Furthermore, the writer is delegated to declare and to celebrate man's proven capacity for greatness of heart and spirit - for gallantry in defeat - for courage, compassion and love. In the endless war against weakness and despair, these are the bright rally-flags of hope and of emulation.
Too much writing nowadays is the cookie-cutter MFA variety, or rehashing a formula in chase of bestseller lists. Honest writing, writing that tussles with life and living, is getting rare. I wasn't surprised therefore, when on my recent California vacation I'd mention my eagerness to visit the Steinbeck Center, and be greeted with blank looks - several Americans seem unaware of their Nobel laureate, others dismissed him as a 'Depression-era writer'; read moth-ridden and un-cool.
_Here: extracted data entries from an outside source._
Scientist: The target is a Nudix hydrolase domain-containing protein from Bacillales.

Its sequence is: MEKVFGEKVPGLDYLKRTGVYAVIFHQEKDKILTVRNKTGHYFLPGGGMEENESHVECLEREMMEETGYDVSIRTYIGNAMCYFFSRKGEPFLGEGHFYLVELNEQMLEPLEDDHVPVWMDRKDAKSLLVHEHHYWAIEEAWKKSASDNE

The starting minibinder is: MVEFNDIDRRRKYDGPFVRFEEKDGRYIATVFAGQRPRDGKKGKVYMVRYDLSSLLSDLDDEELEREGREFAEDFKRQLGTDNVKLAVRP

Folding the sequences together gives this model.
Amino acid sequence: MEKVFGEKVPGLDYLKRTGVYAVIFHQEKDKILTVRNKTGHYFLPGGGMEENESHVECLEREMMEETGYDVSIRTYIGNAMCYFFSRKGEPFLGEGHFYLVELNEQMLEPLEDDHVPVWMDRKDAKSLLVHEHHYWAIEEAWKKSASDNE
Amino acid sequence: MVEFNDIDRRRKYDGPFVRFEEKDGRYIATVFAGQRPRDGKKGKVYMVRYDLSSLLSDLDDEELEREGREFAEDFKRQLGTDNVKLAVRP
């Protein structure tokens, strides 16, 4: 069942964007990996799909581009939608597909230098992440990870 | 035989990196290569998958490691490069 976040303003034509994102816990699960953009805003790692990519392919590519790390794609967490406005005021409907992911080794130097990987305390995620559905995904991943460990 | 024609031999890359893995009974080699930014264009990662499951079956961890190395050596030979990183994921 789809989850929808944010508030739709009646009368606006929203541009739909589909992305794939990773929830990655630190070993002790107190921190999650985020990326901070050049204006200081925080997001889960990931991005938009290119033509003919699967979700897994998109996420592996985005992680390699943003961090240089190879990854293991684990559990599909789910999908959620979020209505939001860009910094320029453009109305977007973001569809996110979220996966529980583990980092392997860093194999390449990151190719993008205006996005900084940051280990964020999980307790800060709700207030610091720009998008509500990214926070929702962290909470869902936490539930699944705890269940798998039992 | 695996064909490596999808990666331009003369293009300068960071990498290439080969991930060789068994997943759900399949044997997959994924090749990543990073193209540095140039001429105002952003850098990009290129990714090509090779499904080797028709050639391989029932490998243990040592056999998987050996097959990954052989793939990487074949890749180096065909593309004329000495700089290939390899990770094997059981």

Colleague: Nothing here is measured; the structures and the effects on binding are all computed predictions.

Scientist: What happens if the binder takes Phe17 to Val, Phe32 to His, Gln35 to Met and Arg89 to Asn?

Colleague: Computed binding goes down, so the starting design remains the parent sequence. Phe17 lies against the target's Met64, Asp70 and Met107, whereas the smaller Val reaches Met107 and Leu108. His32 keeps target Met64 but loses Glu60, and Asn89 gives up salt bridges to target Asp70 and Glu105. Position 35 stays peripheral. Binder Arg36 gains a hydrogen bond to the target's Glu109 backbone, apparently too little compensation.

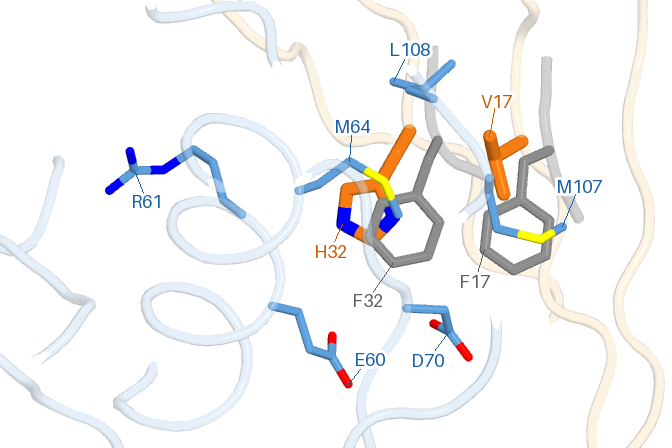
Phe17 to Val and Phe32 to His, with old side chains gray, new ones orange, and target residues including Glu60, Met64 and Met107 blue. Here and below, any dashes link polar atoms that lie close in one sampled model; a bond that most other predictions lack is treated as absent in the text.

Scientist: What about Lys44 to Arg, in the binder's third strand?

And yet, considering the current state of the US, couldn't the Americans do with a re-reading of John Steinbeck? At a time of 'Occupy Wall Street', increasing income inequality, and stagnant economic growth, Steinbeck is as relevant today.
'Of Mice and Men' is one of my favourite books. It is a key text in the UK for English Literature GCSE |
'Travels with Charley' is a recountal of Steinbeck's road trip with his poodle Charley across the US as he recorded the changing mores of his homeland |
I'd like to end this post with the final words from Steinbeck's Nobel acceptance speech - nothing could be more appropriate.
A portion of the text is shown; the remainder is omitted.